I believe in God because people have been saved at the last possible second.
I believe in God because there is always a silver lining.
I’ve noticed many people commenting on the fact that people my age just aren’t going to church anymore. The numbers are dwindling for twenty-something attendees, but not for the reasons the church might think. It’s not necessarily that we no longer believe in God, we just don’t believe in God on the church’s terms.
Now, I realize it’s a little presumptuous for me to speak on behalf of everyone, so instead I will take a more personal approach.
I don’t have time for a God whose followers believe that “love thy neighbor” somehow excludes Muslims, gays, blacks, or anyone else who could be considered “other.”
I don’t have time for a God whose followers expect enlightenment in the next world but who seek materialism in this one.
I don’t have time for a God whose followers would adamantly oppose abortion but who do not adopt the otherwise “unwanted” children out of the system, then want to reduce the taxes and welfare necessary to provide that system in which they live.
I don’t have time for a God whose followers would mock one another without first taking time to learn about each other.
I don’t have time for a God whose followers, despite knowing that we are all basically the same inside, would consider anyone else to be lesser.
I don’t have time for a God whose followers opinions get valued solely because they are rich.
I don’t have time for a God whose followers would look upon unwed teen parents at their baby’s dedication/baptism and say things like “Bless that little baby’s heart.”
I don’t have time for a God whose followers actually want to be a part of “white flight.”
I have been so blessed.

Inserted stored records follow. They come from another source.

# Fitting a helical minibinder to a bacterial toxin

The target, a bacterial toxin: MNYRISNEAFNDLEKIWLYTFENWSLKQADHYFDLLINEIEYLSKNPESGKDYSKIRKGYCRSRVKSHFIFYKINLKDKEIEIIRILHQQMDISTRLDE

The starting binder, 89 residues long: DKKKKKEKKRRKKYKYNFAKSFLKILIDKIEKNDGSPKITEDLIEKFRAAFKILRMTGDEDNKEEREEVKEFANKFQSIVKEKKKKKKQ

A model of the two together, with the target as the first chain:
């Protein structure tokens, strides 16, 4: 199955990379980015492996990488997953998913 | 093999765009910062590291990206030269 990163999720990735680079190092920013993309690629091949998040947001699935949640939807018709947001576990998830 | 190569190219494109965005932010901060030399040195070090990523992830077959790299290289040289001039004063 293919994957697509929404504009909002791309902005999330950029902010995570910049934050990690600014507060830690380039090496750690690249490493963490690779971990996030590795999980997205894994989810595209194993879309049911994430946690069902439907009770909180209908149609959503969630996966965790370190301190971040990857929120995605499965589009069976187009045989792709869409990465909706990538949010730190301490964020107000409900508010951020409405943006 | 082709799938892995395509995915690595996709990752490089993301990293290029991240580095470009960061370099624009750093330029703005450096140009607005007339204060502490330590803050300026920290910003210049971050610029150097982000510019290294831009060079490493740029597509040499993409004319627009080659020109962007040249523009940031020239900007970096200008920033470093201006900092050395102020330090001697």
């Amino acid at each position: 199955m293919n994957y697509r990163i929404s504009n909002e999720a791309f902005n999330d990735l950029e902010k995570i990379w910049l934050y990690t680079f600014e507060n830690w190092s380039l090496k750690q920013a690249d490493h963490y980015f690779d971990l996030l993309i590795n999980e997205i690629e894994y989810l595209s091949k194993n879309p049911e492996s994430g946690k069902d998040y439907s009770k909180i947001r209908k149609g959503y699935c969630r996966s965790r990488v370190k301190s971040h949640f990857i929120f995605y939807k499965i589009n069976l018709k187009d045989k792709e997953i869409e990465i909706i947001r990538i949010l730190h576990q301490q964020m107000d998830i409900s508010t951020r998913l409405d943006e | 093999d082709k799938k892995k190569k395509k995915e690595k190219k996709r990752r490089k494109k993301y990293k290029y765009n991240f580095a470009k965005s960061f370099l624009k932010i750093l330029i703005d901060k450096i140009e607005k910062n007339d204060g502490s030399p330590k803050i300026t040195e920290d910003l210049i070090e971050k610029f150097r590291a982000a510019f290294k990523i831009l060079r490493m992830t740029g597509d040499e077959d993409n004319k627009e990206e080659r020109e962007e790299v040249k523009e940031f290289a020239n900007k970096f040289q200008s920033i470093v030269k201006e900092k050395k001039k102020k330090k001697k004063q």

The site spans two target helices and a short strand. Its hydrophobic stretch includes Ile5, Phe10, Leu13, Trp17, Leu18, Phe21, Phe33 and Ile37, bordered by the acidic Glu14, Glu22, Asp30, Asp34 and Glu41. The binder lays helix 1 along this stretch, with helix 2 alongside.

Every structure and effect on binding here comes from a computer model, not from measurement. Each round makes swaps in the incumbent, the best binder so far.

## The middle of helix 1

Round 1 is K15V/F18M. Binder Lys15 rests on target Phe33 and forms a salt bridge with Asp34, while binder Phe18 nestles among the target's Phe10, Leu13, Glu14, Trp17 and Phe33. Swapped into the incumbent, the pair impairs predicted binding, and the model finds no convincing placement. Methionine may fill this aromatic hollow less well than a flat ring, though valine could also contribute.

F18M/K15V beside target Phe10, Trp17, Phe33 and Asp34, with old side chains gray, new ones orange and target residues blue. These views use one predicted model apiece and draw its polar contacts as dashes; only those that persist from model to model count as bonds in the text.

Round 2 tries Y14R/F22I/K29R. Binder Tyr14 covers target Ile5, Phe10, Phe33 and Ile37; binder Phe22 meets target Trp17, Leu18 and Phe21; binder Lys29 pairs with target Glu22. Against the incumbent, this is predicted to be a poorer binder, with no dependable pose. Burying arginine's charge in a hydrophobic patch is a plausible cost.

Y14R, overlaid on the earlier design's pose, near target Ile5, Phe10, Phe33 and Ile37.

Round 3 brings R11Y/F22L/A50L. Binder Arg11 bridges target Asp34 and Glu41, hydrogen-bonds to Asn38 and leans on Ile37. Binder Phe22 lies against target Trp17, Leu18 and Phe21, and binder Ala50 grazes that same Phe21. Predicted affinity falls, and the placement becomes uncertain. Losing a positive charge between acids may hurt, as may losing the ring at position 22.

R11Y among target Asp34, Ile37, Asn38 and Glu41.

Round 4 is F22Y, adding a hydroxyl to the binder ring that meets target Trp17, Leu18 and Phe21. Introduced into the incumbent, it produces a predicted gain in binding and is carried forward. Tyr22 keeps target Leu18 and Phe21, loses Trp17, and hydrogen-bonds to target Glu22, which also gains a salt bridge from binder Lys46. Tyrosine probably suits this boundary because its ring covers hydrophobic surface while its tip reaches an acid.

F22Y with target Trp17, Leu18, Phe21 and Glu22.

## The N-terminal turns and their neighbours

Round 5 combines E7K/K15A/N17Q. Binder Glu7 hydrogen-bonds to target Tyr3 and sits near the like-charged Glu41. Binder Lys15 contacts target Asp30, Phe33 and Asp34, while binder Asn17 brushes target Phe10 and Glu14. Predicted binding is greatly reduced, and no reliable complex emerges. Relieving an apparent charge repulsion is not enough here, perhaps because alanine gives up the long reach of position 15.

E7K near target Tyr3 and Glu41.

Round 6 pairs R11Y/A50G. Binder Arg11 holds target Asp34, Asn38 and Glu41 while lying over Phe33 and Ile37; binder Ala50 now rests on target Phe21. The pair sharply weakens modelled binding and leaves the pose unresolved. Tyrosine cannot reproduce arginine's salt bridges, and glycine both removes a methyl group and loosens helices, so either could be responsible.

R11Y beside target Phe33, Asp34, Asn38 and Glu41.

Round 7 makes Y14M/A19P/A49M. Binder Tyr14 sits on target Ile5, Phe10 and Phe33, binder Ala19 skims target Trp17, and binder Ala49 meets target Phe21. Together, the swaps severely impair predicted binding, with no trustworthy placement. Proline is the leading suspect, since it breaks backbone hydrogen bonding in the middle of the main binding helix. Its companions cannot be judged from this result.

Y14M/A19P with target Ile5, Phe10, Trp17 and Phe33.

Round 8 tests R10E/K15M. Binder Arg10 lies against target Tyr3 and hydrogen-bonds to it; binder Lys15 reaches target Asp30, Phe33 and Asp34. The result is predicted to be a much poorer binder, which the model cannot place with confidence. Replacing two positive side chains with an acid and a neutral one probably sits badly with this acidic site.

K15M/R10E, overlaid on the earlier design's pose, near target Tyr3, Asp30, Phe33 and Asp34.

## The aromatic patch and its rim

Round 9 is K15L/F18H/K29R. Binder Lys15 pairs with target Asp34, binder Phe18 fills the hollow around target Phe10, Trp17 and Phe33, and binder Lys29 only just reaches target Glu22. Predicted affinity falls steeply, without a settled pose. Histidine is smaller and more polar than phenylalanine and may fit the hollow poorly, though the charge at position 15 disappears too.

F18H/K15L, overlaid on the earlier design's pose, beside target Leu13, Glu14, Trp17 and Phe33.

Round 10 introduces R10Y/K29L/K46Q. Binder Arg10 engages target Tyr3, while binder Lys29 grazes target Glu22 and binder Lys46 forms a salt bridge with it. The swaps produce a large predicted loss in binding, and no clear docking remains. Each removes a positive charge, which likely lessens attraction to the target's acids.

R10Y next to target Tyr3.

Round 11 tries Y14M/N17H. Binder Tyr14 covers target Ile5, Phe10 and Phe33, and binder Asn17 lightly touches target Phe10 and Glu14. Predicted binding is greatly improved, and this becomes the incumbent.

I am an Filipino American female who was raised white in an upper-middle class family in the United States. I am blessed because I am a woman, which somehow reduces my Asian “otherness” here. I am blessed because I was raised by two wonderful people who did the best they could to protect me and offered me everything they had. I am blessed because I have never experienced a day without love. I am blessed because bipolar disorder, depression, and alcoholism have afflicted my family and yet somehow I remain (mostly) unscathed. I am blessed because things come easy to me, and when they don’t, I have the support of my loved ones. But most of all, I am blessed to have known and loved people who did not share these experiences with me. I am blessed to be close to people whose lives have been torn apart, who did not have money to rely on when the car needed new tires, whose parents couldn’t overcome their demons. I am blessed to have known people who had to work for everything and still find the cards stacked against them. I am blessed to have loved people whose hurt has taken them to a place of addiction and who have pulled themselves out, despite the tar pit of depression constantly threatening to drag them back in each and every day. I am blessed because God has introduced me to a world far larger and rougher and more beautiful than the one I was born into.

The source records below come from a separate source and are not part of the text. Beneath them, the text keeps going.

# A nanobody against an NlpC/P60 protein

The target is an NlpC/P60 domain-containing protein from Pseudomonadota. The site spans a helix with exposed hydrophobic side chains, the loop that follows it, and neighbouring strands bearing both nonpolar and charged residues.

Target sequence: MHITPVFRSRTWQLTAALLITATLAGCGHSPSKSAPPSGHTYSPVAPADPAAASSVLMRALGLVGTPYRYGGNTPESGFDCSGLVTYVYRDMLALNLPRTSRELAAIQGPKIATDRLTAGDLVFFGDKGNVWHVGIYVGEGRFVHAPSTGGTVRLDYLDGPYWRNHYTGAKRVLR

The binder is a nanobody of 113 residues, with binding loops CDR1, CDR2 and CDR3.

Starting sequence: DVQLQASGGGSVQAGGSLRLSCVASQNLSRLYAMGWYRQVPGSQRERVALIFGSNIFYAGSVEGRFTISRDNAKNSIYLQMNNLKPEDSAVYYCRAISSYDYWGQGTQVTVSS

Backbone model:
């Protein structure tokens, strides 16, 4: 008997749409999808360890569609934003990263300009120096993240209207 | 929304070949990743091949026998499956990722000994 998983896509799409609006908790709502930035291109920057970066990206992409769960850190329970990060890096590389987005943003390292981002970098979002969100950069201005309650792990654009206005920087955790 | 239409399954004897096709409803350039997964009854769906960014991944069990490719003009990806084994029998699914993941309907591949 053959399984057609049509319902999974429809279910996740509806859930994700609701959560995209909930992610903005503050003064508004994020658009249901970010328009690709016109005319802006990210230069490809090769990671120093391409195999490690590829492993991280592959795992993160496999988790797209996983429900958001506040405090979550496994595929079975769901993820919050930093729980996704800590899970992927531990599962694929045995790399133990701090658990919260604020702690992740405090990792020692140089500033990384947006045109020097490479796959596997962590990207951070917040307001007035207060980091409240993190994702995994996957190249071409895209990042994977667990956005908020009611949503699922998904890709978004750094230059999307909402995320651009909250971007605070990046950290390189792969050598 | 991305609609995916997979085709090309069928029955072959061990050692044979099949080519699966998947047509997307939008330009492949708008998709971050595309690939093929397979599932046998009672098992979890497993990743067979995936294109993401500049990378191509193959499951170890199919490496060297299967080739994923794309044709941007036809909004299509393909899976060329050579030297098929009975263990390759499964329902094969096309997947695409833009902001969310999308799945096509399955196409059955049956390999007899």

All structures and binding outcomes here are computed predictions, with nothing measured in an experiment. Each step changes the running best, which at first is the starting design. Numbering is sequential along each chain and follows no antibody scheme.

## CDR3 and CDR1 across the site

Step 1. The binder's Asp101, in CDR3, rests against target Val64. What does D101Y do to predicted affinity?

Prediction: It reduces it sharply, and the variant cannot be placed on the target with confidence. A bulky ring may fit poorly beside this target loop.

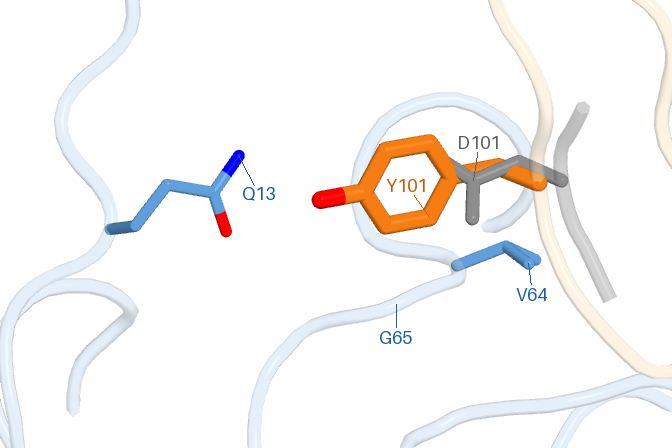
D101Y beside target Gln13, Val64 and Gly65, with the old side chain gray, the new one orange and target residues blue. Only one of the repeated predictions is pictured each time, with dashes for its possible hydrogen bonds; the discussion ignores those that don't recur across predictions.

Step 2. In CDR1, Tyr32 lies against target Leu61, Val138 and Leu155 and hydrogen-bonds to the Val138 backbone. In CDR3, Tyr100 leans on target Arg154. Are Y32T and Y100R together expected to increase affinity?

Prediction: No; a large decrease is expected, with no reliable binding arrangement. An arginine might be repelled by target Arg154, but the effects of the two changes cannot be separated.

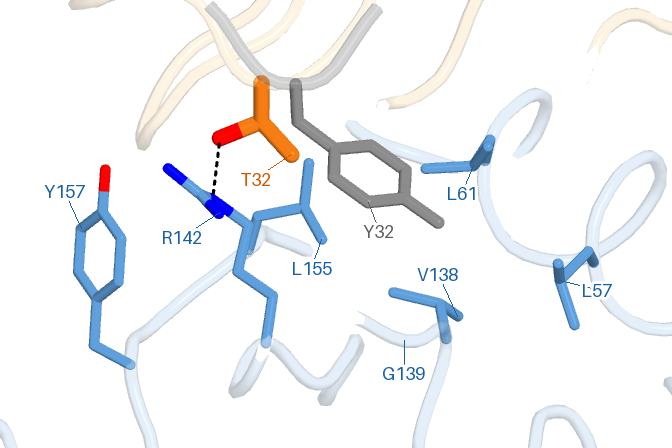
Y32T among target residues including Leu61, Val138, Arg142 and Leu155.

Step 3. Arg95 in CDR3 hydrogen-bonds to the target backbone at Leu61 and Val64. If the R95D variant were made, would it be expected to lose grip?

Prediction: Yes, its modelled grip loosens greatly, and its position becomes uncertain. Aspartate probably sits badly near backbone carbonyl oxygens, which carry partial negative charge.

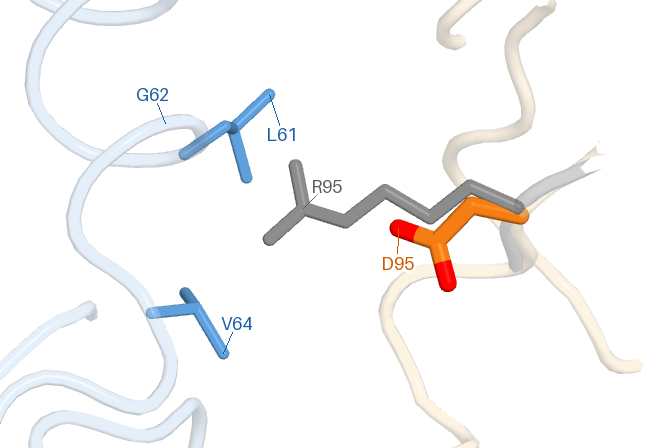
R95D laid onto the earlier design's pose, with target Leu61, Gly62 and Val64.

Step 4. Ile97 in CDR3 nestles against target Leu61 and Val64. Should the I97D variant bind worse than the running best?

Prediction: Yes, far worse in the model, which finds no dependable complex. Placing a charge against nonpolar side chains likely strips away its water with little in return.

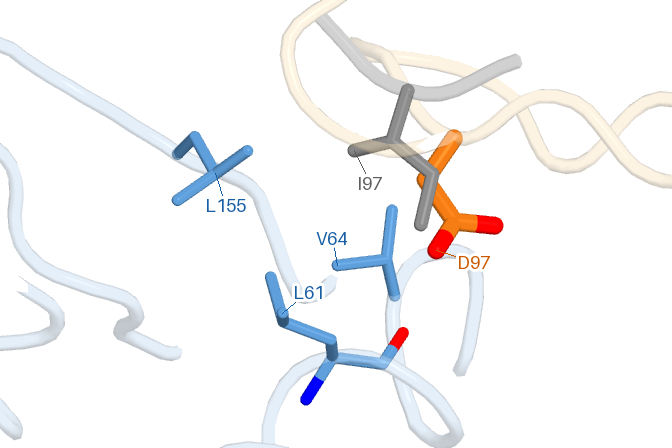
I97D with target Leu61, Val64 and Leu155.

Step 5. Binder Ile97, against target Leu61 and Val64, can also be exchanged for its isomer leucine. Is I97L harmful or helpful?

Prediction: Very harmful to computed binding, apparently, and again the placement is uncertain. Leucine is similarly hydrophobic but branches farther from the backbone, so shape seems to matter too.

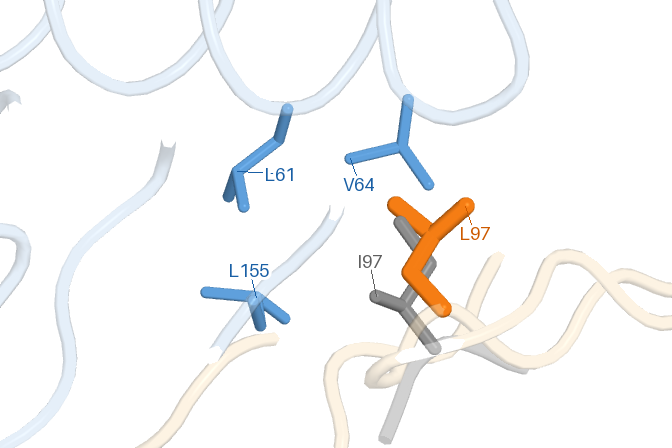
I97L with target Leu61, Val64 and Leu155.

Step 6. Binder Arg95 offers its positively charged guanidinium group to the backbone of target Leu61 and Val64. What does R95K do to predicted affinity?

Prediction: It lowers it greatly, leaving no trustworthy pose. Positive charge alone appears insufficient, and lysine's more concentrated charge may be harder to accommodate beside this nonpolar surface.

I don’t want a church home because I can have a spiritual relationship with God without the negativity. I don’t want a church home because I no longer believe that someone being “a good Christian” actually equates to them being a good person. Maybe I am liberal, or agnostic, or who knows what. It doesn’t matter.

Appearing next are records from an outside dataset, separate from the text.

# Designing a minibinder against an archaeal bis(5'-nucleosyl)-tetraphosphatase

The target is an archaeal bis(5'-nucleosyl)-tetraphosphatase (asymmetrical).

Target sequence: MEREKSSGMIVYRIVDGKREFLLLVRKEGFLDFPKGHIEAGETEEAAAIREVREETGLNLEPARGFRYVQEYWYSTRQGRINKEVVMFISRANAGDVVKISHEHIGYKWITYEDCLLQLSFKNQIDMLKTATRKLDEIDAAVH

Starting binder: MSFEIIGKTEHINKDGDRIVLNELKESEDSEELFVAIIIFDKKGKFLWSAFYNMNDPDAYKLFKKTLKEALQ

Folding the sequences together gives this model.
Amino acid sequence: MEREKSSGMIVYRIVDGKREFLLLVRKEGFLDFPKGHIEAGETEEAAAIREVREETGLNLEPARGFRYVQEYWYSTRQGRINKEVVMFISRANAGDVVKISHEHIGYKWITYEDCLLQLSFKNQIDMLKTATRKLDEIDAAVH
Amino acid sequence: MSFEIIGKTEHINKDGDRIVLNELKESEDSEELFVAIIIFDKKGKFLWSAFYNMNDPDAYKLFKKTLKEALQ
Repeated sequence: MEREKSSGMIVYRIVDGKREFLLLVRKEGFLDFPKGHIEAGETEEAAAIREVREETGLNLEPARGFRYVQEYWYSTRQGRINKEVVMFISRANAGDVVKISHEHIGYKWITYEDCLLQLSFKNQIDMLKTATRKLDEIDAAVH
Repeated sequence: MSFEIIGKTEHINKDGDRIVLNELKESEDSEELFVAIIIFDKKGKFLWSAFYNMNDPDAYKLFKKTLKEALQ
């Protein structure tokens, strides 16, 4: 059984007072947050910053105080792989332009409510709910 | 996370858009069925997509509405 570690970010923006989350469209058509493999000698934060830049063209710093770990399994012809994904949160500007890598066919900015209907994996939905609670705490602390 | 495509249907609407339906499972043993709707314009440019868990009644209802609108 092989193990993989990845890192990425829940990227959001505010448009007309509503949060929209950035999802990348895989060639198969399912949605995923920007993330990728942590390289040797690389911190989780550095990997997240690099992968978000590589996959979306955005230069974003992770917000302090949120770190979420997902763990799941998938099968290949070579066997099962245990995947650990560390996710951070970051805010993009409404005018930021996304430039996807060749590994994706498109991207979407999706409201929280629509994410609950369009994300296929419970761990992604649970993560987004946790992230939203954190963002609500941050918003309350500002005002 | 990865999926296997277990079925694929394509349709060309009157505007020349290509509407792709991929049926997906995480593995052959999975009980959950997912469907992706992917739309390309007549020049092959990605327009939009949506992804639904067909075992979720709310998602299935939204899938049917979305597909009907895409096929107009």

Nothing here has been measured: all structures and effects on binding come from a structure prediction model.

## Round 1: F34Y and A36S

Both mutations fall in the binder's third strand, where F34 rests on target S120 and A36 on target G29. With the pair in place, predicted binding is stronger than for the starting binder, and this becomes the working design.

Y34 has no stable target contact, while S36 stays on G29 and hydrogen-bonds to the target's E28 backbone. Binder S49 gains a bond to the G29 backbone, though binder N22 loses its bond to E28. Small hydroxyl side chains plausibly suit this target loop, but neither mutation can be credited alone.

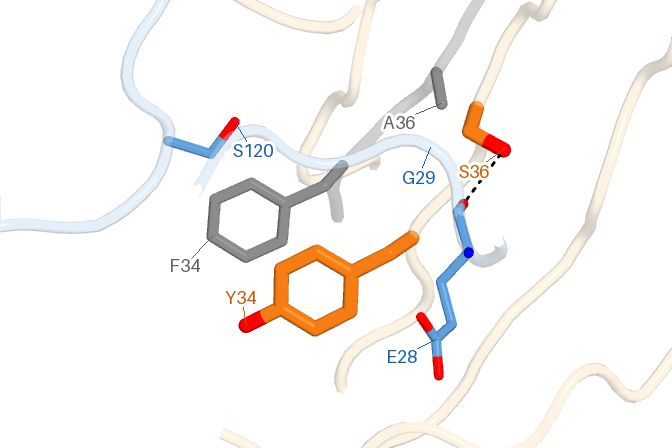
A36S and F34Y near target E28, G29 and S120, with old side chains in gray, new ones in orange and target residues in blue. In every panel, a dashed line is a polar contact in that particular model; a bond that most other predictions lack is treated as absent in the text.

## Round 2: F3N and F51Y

Be the change you want to see in the world.
I am working so hard to be that person. I am trying my best to be honest about who I am and where I am now, because I believe honesty saves lives. I believe that knowing that others struggle the same way you do is empowering, and that humbling ourselves to recognize that the life we live is only one bad investment away from a life on the streets is critical. That remembering that each of us is usually doing the best we can with what we have is key.
So here I do not blame anyone. We are all the product of what we know and how we are raised. But my eyes have been opened by meeting, caring for, and loving people who are different than me. The 3-year-old in a mini Clansmen outfit doesn’t know to hate black people, but he is taught that that hate is true and right and more often than not grows up to agree. My issue with the church is that we are too homogenous. We deflect the “other” and reinforce our own opinions by surrounding ourselves with like-minded people. Even if I found a church that I liked, it would be because they think like me. Instead, I’m going to work to be the best person I can, to open myself up to people who are different and try to empathize with their experiences. And through that I will just further see the beauty that is our human existence, and because of that beauty, I will continue to believe in God.